Сейчас Какаша вместе с пятью компаньонами держал забегаловку «Два поэта» на углу Пушкина и Мандельштама.
По правде говоря, я не то, чтобы его встретил, просто зашёл тогда в насквозь пропахший маргинальными запахами зал забегаловки, чтобы поинтересоваться, нет ли какой работёнки –грузчиком там, официантом, или, если уж совсем повезёт – учеником бармена. Часы показывали полдень понедельника и народ в «Двух поэтах», можно сказать, отсутствовал как класс. Какаша сидел в центре зала за столиком и пересчитывал кэш за предыдущую смену. Перед ним находилась скомканная куча ассигнаций, которую он аккуратно раскладывал в две стопочки: сильно мятые купюры и не сильно.
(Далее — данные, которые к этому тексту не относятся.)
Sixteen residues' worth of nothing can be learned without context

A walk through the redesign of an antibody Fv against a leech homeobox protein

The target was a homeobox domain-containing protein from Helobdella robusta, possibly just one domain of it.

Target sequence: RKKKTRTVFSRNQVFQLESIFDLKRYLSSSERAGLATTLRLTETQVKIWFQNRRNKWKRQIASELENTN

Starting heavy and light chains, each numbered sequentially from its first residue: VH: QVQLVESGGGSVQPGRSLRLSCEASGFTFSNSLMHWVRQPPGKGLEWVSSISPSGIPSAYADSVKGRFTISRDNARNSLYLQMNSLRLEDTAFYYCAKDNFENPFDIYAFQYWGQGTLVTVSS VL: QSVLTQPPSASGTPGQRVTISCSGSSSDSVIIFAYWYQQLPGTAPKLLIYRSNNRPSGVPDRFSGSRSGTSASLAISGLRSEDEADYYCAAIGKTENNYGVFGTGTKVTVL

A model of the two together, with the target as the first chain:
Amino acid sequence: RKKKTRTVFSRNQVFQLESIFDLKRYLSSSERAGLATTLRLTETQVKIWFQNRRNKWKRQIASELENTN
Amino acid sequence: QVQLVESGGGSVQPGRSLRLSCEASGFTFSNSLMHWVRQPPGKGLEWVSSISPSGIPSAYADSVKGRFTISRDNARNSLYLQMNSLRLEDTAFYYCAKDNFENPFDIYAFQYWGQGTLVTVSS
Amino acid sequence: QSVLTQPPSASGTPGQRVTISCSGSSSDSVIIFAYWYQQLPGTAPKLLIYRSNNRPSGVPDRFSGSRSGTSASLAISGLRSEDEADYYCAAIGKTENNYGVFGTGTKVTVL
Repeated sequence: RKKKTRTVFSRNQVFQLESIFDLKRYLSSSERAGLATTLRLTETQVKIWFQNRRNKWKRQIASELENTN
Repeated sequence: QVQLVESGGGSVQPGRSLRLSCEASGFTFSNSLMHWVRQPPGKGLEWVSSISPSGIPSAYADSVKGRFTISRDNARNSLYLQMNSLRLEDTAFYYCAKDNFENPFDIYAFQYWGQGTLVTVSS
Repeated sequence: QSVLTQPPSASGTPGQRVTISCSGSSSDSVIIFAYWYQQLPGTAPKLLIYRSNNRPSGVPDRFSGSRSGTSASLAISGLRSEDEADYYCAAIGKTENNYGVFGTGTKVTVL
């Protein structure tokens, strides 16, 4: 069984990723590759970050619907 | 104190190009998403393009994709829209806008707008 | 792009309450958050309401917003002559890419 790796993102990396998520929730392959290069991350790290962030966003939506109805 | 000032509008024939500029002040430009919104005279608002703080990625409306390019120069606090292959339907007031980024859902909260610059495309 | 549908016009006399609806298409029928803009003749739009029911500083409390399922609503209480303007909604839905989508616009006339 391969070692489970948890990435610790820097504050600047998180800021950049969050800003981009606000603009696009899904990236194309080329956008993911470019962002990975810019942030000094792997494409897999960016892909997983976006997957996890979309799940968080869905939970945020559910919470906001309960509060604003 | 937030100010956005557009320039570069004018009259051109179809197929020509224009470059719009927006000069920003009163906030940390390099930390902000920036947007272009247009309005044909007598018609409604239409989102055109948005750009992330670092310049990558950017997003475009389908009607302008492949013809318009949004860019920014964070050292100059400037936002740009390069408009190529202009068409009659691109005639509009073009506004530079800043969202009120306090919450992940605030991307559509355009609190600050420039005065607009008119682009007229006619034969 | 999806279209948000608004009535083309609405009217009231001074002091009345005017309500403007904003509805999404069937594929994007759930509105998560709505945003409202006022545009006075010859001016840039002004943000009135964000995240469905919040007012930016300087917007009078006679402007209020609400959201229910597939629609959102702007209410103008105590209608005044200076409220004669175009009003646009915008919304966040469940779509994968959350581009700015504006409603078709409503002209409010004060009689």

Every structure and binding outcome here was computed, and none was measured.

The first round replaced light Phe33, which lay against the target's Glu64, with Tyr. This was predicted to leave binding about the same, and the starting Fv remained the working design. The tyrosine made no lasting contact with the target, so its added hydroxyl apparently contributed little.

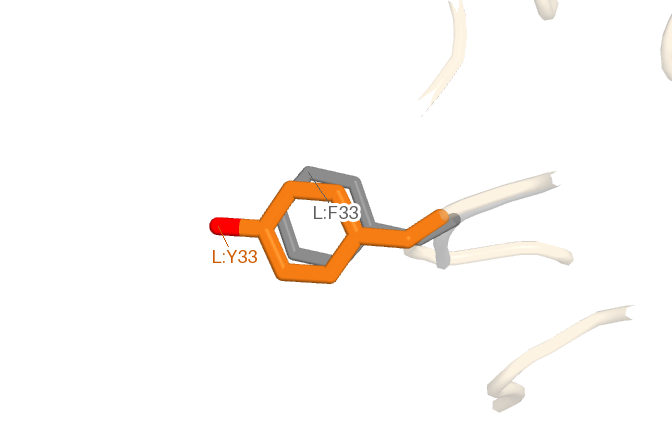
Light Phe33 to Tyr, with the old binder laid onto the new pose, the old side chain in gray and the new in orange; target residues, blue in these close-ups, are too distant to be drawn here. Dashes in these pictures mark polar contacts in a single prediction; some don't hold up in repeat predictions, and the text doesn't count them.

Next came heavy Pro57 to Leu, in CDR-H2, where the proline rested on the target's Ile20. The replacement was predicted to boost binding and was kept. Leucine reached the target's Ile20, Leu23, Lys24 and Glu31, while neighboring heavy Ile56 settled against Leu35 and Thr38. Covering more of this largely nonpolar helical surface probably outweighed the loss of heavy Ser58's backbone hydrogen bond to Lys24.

– А, это ты, – сказал он, не поднимая головы, когда я приблизился к столику. Такой фразой он встречал абсолютно всех потенциальных собеседников.
– Ищу работу, – я сразу взял быка за рога, чтобы не размазывать кофий по кружке.
– Если ты… – начал Какаша.
– Любую, – перебил его я, уточняя своё резюме.
И тут совладелец бара на несколько секунд задумался, что меня насторожило. Обычно за ним такое не водилось.
– Есть один вариант, – туманно произнёс он, поднимая глаза.
Я заинтересованно присел на стул, ожидая, впрочем, очередного подвоха. Ждать от Какаши выгодного предложения было невозможно.
– Рокки искал человечка, да так и не нашёл, – сообщил Кирилл, снова опуская глаза. – Рискованное дельце, но и бабки хорошие.
– Что же никто не согласился? – резонно поинтересовался я. Рокки я шапочно знал. Прозвали его так, потому что он, занимаясь боксом, в ранге фаворита умудрился проиграть какому‑то стажёру‑новичку и вскоре со спортом завязал. Но не завязал с криминалом.
– Рискованное потому что дельце.
– Ты же знаешь, я с наркотой не связываюсь, – вздохнул я, прекрасно зная, на чём живёт Рокки.
– Дело хозяйское, – в свою очередь вздохнул Какаша. – Но бабки крутые.
Я мысленно прикинул шланг к носу. После «Двух поэтов» я рассчитывал зайти в парк, где мне уже третий месяц обещали место карусельщика, но шанс на благоприятный исход мероприятия болтался около нуля. Больше идти мне было некуда. Долг в микрозаймовой конторе к этому моменту достиг у меня шестидесяти восьми тысяч целковых и рос как на дрожжах (мне ведь приходилось на что‑то жить и платить за хату).
– Дашь его номерок? – тогда сказал я, как мне показалось, совершенно не своим голосом.
– Дам, только ты поторопись. Рокки ждать не любит.